Top of INPUT

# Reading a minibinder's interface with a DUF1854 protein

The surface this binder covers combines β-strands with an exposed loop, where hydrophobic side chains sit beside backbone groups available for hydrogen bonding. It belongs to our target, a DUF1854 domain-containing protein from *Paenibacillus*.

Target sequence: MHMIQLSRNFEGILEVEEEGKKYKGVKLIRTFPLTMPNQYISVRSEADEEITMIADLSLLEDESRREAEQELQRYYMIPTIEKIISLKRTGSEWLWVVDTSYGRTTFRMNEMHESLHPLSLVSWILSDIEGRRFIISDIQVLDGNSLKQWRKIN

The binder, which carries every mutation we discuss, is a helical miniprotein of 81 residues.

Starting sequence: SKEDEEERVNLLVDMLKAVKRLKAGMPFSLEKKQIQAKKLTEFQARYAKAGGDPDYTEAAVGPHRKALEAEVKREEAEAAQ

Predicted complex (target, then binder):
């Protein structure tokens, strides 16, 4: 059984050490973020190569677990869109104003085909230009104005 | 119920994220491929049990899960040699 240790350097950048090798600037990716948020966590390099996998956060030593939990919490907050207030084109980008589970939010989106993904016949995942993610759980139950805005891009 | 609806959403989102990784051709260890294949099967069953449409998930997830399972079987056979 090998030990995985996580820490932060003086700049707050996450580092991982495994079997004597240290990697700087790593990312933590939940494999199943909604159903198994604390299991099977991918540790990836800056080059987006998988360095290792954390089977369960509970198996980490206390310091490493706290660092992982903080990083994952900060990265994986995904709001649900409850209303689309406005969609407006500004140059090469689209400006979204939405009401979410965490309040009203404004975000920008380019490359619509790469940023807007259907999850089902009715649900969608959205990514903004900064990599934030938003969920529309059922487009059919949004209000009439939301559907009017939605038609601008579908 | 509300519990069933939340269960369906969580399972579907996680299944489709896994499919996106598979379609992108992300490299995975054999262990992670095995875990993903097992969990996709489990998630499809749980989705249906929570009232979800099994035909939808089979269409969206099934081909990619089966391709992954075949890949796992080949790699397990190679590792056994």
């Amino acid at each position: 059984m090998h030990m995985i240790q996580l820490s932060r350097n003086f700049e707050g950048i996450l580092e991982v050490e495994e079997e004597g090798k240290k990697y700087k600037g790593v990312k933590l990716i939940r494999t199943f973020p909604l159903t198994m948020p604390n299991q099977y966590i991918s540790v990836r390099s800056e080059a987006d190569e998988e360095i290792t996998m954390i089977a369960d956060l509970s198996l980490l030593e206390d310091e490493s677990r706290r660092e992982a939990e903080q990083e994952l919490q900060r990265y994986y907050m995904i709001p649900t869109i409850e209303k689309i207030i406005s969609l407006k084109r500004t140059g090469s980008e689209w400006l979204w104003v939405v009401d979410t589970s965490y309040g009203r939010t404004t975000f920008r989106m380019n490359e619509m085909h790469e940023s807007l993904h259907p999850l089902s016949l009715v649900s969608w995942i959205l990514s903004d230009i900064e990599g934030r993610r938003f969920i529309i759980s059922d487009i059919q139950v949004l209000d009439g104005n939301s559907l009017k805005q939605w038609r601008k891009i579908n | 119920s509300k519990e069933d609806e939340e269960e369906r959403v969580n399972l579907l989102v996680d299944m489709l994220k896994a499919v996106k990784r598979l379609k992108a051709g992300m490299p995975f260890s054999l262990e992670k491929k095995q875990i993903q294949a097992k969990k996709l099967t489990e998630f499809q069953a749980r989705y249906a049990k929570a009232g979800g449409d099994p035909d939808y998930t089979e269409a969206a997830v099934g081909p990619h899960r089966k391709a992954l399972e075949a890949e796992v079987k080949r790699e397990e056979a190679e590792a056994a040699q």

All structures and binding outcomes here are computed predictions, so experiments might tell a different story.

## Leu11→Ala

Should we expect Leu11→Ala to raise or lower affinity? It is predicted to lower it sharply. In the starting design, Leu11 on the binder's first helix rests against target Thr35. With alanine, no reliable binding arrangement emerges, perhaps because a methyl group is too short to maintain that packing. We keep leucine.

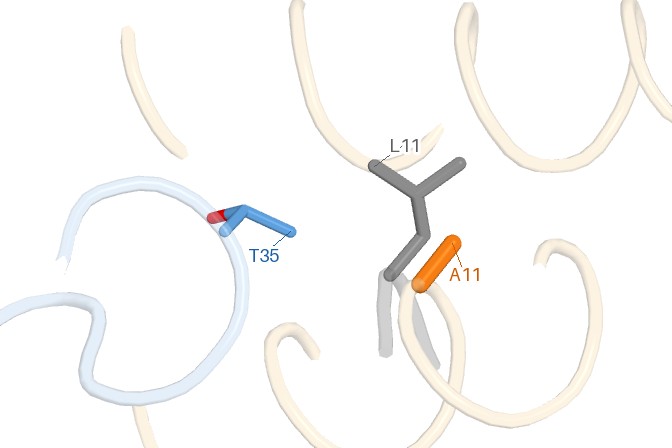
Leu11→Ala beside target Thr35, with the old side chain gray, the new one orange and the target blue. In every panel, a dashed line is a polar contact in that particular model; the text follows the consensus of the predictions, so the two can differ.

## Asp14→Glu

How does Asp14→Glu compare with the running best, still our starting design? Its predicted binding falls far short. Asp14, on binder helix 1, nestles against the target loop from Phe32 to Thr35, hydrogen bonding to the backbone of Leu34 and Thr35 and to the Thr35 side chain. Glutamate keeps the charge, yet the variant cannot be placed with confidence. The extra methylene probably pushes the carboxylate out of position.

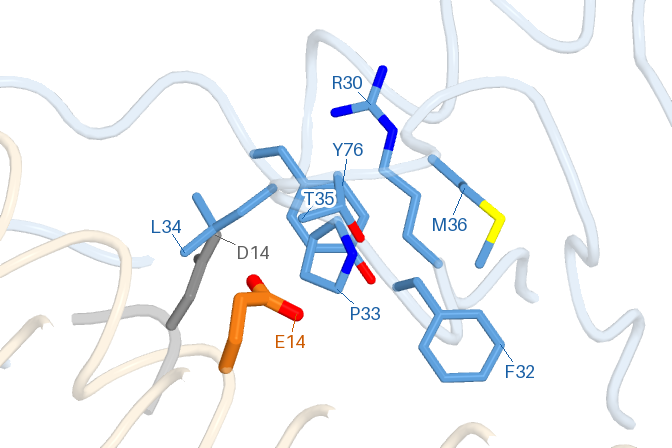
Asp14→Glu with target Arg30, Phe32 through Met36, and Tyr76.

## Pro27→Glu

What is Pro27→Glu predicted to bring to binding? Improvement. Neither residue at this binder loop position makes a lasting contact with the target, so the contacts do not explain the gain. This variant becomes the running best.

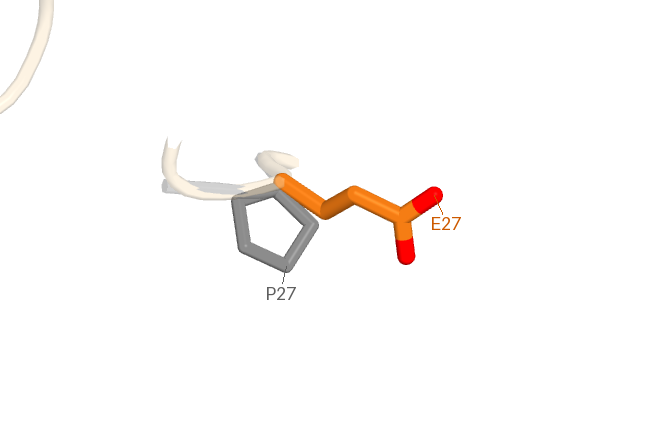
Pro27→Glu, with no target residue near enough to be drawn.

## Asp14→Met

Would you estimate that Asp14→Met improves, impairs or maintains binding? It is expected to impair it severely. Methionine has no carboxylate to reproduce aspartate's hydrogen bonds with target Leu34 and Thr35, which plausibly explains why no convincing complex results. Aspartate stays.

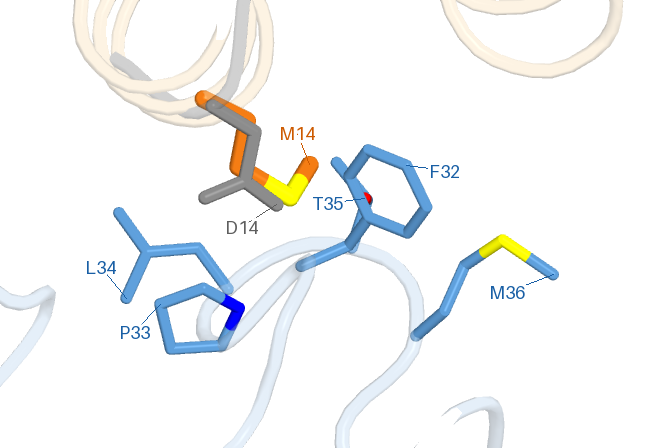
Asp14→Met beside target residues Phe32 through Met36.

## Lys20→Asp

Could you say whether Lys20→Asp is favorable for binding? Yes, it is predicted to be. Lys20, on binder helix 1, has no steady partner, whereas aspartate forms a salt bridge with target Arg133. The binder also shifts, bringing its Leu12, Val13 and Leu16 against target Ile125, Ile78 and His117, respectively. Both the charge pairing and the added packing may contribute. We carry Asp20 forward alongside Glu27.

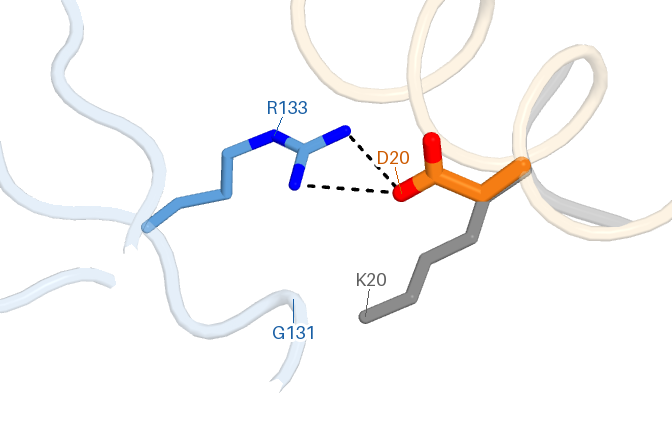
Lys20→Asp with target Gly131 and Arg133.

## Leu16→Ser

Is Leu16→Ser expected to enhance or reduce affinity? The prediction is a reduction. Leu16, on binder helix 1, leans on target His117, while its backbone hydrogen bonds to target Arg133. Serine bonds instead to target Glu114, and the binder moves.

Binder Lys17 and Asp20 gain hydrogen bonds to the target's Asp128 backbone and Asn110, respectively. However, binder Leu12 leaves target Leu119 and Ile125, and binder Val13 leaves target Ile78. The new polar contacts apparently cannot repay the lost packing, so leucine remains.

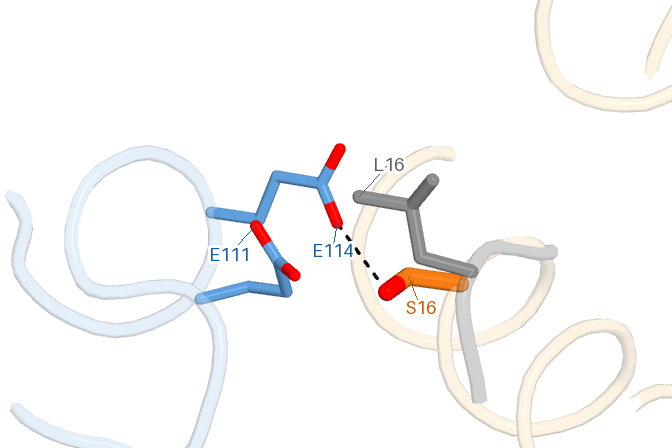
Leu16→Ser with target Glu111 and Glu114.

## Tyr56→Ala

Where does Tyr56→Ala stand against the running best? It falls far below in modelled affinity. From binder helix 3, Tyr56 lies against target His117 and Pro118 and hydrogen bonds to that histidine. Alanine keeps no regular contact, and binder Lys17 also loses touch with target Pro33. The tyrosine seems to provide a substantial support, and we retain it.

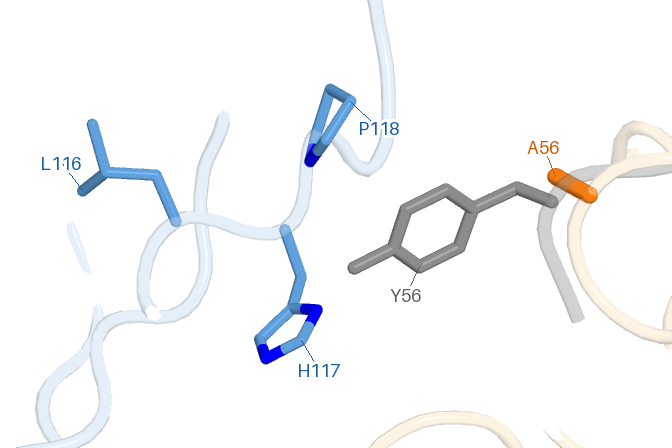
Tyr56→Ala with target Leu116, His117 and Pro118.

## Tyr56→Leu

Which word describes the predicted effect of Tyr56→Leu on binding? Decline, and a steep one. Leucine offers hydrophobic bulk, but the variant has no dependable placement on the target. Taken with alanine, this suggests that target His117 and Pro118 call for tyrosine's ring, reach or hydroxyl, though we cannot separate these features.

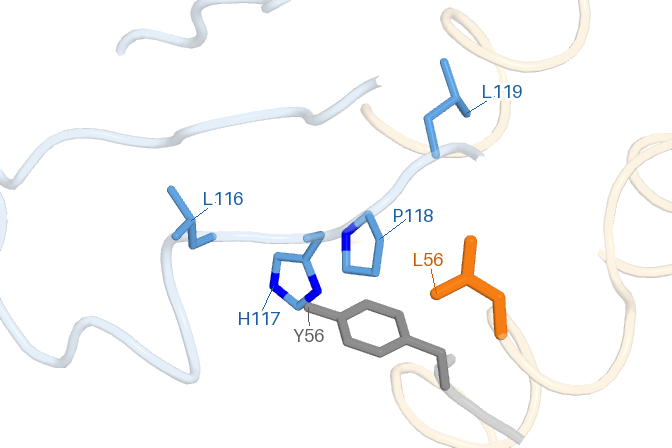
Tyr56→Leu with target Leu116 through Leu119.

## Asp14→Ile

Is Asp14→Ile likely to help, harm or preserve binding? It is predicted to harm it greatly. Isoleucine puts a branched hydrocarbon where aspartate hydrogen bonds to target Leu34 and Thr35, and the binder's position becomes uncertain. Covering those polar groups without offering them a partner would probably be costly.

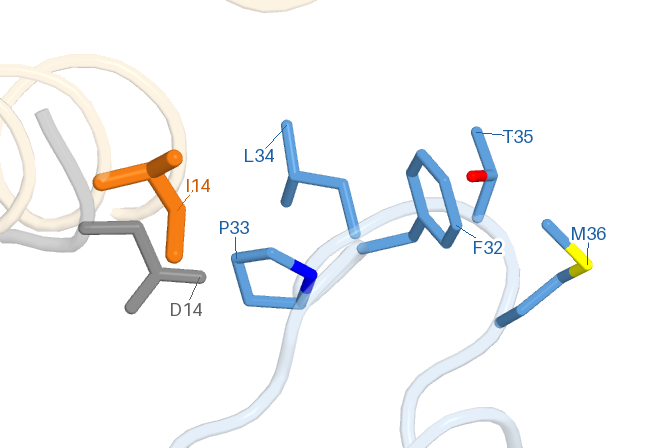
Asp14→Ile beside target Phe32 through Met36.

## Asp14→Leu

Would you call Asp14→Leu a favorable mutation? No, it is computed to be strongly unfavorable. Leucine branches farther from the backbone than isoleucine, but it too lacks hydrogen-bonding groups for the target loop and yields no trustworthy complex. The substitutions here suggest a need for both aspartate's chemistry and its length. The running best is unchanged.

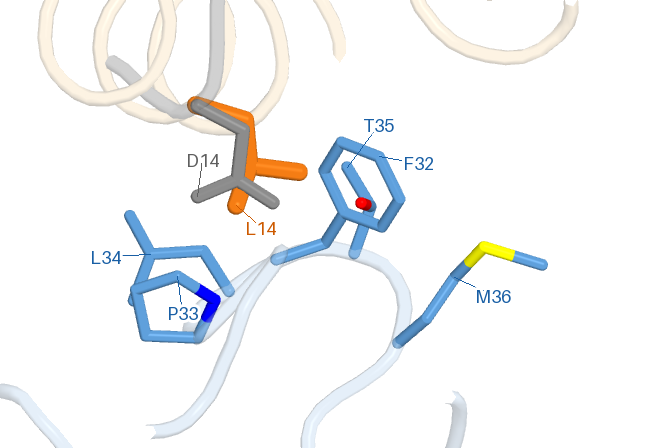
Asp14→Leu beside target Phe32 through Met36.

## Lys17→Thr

Bottom of INPUT

§ EXERCISE PROMPT: Above are the records; from them, give again exactly the lines from the one containing "Tyr56→Ala with target" through the one containing "## Tyr56→Leu", both included.

§ SOLUTION TO THIS PROBLEM:
Tyr56→Ala with target Leu116, His117 and Pro118.

## Tyr56→Leu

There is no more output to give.